→ What the task requires:
Pictures stay out of the copy. Transcribe exactly, and only, the line with "## H:L101F + L:F30M + L:R53G" through the last line of the entries below.

→ Data records:
----

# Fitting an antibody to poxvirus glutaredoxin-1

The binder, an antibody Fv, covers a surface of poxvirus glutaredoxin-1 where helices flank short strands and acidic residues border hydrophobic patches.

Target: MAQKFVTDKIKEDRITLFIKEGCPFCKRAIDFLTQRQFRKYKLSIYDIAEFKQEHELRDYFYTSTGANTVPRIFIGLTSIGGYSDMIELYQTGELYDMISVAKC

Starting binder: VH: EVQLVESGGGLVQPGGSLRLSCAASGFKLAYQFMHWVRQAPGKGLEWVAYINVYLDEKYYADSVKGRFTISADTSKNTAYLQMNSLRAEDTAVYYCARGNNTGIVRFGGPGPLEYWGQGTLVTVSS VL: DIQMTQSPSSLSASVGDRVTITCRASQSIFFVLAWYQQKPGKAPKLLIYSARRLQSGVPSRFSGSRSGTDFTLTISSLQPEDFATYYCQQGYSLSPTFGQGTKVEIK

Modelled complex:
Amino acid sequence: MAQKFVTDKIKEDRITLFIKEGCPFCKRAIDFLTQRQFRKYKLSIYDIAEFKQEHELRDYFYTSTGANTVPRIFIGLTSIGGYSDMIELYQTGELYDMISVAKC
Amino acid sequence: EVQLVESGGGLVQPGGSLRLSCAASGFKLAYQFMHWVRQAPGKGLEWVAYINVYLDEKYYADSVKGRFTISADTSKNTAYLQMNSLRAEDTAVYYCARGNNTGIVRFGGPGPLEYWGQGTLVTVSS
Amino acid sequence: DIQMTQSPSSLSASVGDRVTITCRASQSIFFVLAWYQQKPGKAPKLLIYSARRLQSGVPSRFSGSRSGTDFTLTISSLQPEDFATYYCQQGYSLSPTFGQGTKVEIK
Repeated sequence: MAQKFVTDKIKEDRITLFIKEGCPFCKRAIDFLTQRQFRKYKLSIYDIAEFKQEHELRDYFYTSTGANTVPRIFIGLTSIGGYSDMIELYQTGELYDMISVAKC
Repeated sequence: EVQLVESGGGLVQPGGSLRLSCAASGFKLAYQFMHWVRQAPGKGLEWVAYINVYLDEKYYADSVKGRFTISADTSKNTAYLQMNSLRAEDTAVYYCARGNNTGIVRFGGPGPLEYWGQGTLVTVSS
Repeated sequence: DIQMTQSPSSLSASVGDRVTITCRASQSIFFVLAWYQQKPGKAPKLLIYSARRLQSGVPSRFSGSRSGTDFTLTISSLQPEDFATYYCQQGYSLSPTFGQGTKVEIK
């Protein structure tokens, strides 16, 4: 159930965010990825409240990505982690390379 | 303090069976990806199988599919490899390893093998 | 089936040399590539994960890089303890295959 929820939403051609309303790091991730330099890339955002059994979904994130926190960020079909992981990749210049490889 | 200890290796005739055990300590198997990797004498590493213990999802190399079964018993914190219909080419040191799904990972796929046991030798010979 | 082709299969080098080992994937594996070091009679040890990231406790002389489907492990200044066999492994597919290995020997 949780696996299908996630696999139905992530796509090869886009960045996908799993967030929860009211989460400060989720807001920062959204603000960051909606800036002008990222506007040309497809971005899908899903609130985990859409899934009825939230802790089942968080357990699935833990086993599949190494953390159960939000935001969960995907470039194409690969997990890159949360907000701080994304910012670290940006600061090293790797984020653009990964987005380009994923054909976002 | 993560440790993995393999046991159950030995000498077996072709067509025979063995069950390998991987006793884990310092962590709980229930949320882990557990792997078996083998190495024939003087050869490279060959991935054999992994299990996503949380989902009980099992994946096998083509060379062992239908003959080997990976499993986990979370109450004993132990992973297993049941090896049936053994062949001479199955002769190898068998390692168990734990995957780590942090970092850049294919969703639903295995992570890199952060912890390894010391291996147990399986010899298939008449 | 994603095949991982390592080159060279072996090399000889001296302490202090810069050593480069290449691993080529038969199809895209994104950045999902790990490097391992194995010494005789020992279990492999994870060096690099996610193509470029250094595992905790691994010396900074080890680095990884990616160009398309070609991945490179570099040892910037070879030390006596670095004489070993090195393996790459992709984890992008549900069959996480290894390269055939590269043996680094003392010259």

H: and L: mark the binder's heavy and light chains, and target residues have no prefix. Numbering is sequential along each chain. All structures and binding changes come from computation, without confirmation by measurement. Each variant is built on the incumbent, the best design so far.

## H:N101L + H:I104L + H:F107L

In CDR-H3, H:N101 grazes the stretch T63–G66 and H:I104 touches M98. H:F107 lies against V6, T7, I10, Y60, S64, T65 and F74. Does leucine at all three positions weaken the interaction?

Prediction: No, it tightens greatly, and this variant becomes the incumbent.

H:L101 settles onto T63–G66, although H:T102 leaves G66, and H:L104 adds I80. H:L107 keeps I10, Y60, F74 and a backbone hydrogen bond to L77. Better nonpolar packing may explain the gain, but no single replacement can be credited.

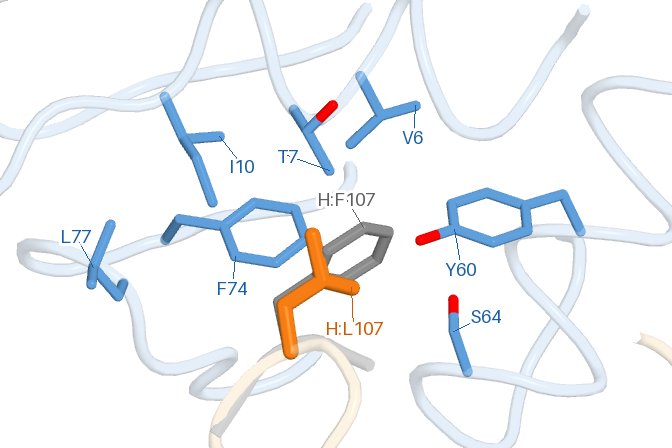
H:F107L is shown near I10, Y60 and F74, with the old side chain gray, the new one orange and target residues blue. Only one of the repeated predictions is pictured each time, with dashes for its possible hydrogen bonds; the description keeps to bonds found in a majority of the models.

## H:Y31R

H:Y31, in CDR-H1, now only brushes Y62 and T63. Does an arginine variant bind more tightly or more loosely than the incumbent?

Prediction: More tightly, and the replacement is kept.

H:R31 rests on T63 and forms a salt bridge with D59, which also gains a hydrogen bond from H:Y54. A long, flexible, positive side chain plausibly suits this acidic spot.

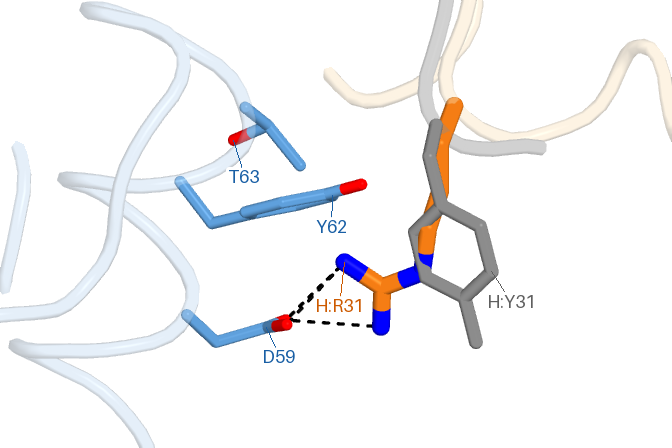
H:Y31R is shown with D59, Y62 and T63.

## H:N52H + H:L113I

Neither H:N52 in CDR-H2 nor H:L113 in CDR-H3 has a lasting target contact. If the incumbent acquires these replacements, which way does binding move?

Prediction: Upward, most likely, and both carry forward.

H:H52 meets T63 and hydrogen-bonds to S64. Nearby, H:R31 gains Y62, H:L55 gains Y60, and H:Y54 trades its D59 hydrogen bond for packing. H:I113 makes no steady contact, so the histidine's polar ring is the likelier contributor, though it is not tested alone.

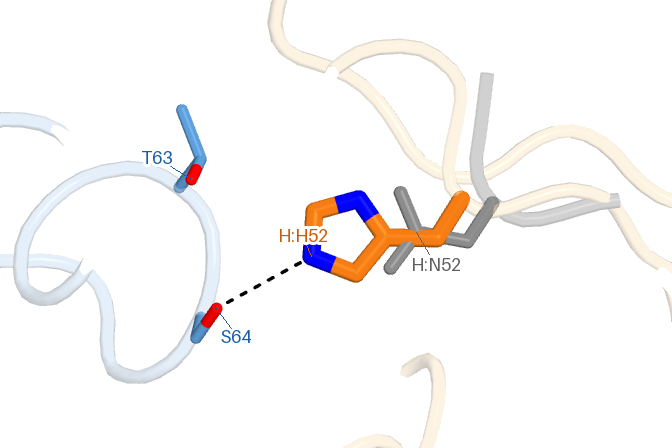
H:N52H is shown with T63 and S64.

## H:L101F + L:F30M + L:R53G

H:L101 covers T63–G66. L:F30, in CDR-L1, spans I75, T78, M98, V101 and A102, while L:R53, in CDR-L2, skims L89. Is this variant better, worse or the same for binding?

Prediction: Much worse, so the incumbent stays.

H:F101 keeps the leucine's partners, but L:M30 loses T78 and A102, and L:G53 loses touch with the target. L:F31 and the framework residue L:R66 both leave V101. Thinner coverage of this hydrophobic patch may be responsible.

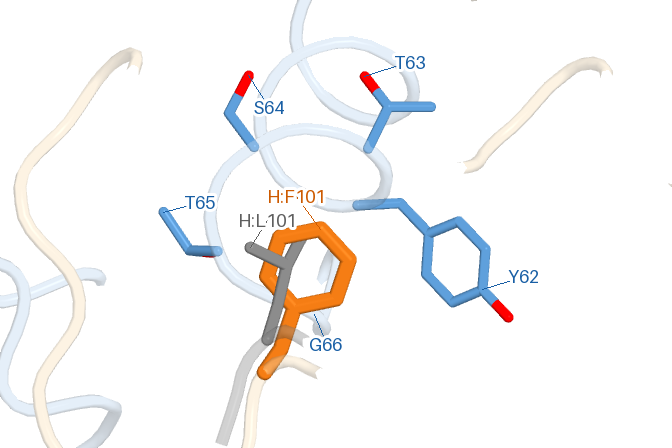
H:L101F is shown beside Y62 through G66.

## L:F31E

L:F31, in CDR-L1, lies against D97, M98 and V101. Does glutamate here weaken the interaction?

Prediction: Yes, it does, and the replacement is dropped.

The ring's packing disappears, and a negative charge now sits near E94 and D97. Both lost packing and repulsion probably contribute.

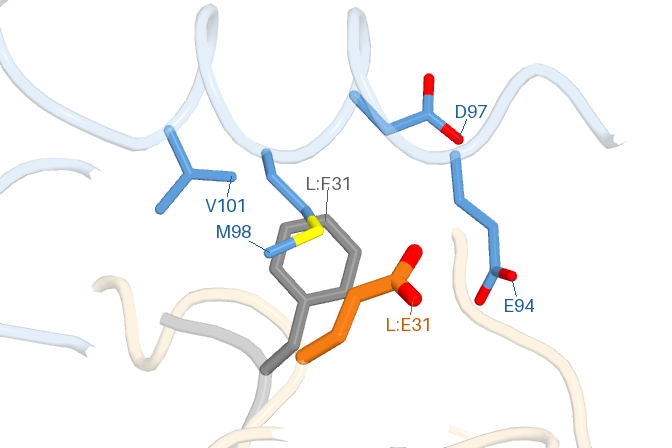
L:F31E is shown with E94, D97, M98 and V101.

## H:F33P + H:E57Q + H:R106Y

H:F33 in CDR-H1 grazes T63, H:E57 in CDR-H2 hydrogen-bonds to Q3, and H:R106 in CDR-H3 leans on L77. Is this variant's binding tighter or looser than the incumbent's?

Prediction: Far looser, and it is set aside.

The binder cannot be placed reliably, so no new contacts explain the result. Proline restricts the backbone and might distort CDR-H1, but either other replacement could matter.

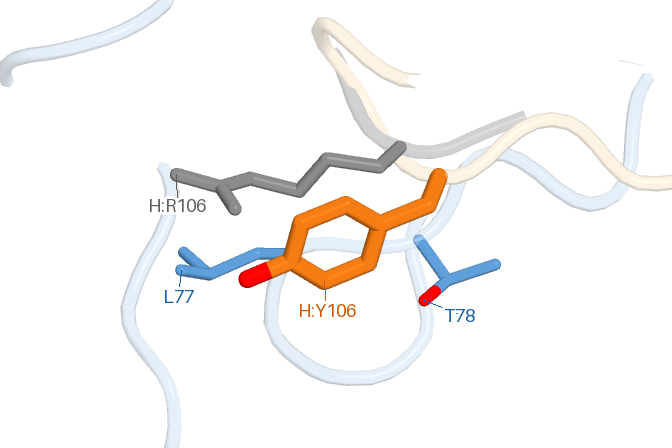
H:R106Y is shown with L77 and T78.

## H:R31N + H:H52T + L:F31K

----

→ Answer for the task:
## H:L101F + L:F30M + L:R53G

H:L101 covers T63–G66. L:F30, in CDR-L1, spans I75, T78, M98, V101 and A102, while L:R53, in CDR-L2, skims L89. Is this variant better, worse or the same for binding?

Prediction: Much worse, so the incumbent stays.

H:F101 keeps the leucine's partners, but L:M30 loses T78 and A102, and L:G53 loses touch with the target. L:F31 and the framework residue L:R66 both leave V101. Thinner coverage of this hydrophobic patch may be responsible.

H:L101F is shown beside Y62 through G66.

## L:F31E

L:F31, in CDR-L1, lies against D97, M98 and V101. Does glutamate here weaken the interaction?

Prediction: Yes, it does, and the replacement is dropped.

The ring's packing disappears, and a negative charge now sits near E94 and D97. Both lost packing and repulsion probably contribute.

L:F31E is shown with E94, D97, M98 and V101.

## H:F33P + H:E57Q + H:R106Y

H:F33 in CDR-H1 grazes T63, H:E57 in CDR-H2 hydrogen-bonds to Q3, and H:R106 in CDR-H3 leans on L77. Is this variant's binding tighter or looser than the incumbent's?

Prediction: Far looser, and it is set aside.

The binder cannot be placed reliably, so no new contacts explain the result. Proline restricts the backbone and might distort CDR-H1, but either other replacement could matter.

H:R106Y is shown with L77 and T78.

## H:R31N + H:H52T + L:F31K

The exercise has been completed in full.